Information:
——————————

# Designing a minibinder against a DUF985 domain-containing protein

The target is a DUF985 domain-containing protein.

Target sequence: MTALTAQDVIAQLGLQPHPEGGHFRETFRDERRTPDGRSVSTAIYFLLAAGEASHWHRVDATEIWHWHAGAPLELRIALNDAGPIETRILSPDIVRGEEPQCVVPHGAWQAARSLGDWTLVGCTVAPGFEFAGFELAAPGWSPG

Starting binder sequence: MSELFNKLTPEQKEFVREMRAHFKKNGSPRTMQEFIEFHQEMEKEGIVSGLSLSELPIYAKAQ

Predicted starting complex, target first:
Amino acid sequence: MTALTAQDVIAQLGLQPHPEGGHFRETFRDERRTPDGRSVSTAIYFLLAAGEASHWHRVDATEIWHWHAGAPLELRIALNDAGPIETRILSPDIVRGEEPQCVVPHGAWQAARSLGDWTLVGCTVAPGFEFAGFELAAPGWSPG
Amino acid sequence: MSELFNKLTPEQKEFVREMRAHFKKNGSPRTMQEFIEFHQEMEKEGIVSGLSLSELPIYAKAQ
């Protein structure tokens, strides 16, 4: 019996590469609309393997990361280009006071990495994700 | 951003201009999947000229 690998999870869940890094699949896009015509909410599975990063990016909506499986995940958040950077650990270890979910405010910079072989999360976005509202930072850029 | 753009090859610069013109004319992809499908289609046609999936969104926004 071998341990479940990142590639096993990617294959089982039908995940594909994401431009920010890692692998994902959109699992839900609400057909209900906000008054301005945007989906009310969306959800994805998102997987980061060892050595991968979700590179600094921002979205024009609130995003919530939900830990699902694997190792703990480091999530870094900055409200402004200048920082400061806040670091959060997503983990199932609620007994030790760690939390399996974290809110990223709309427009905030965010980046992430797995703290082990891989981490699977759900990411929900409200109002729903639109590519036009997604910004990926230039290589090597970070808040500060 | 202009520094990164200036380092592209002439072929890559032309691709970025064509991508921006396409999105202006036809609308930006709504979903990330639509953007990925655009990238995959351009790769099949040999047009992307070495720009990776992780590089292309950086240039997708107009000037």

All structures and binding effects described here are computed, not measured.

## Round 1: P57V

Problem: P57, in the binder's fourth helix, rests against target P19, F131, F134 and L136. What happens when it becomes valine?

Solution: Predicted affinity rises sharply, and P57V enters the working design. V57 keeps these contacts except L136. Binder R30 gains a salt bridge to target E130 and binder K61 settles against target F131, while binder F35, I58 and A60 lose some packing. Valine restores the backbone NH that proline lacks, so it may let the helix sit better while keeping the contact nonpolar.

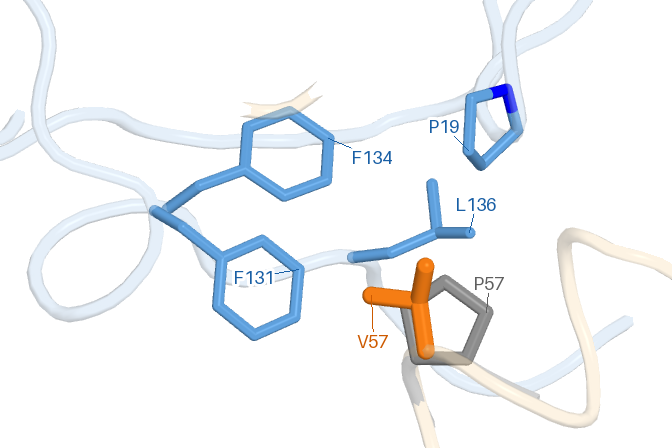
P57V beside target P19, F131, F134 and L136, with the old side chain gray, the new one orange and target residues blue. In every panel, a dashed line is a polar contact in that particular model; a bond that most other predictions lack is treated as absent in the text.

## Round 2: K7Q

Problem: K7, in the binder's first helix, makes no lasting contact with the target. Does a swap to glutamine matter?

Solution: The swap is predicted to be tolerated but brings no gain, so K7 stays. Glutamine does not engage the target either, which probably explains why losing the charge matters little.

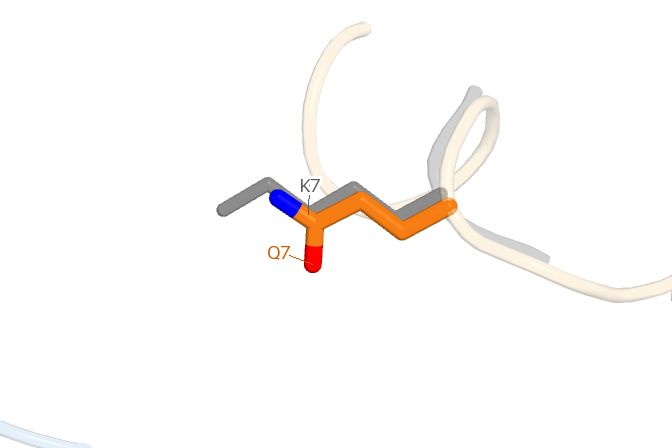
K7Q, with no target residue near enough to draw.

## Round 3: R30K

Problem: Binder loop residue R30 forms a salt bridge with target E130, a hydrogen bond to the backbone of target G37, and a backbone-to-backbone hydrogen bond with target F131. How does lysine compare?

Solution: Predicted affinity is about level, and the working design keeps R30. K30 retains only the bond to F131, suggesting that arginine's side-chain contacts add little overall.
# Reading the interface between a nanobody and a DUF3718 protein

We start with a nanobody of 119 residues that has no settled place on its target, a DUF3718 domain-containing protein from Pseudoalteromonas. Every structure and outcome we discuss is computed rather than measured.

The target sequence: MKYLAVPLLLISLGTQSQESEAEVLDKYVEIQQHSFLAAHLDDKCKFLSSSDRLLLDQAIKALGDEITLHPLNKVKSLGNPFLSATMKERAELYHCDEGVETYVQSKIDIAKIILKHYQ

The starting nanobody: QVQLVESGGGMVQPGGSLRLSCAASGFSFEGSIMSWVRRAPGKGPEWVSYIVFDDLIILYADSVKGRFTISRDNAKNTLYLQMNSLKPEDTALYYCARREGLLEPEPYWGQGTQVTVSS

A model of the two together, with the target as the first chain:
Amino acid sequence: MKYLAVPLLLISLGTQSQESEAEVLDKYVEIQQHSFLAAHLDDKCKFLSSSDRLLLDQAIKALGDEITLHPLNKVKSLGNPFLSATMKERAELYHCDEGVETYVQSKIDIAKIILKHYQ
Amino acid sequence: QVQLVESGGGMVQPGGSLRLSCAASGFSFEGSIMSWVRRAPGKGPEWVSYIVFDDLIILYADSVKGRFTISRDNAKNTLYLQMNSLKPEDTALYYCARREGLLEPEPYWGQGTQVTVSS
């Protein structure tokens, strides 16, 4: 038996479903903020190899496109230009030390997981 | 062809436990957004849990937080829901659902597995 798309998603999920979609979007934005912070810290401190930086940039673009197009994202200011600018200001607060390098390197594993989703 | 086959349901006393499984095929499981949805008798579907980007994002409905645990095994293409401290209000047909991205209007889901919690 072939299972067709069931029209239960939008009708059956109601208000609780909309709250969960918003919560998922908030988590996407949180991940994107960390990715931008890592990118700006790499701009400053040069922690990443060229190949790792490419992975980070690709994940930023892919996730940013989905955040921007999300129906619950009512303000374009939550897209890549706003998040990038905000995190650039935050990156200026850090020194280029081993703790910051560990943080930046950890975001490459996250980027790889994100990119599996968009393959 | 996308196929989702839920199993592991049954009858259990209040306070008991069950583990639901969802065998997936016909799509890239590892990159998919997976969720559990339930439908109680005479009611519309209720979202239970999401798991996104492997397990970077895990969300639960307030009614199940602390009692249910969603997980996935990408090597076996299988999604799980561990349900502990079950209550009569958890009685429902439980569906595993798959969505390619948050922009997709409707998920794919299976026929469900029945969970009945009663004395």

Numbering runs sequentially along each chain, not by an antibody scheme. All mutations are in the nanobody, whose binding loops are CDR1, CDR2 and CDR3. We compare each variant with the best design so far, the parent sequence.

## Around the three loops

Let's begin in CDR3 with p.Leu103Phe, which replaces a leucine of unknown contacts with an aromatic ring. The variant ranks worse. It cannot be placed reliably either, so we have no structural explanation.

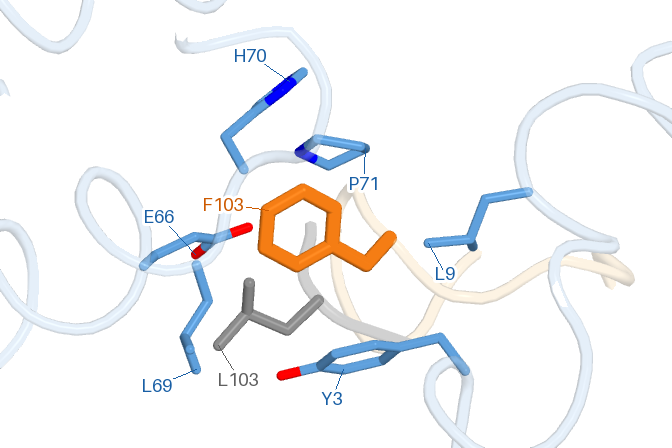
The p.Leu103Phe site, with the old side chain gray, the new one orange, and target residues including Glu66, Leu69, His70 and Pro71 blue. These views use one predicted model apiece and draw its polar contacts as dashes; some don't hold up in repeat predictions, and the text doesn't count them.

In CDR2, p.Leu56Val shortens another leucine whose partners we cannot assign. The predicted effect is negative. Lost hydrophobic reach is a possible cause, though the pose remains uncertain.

——————————

Your objective: Given the records above, restate word for word only the lines starting at the one with "## Round 1: P57V" and ending at the one with "Problem: P57, in".

Result of this task:
## Round 1: P57V

Problem: P57, in the binder's fourth helix, rests against target P19, F131, F134 and L136. What happens when it becomes valine?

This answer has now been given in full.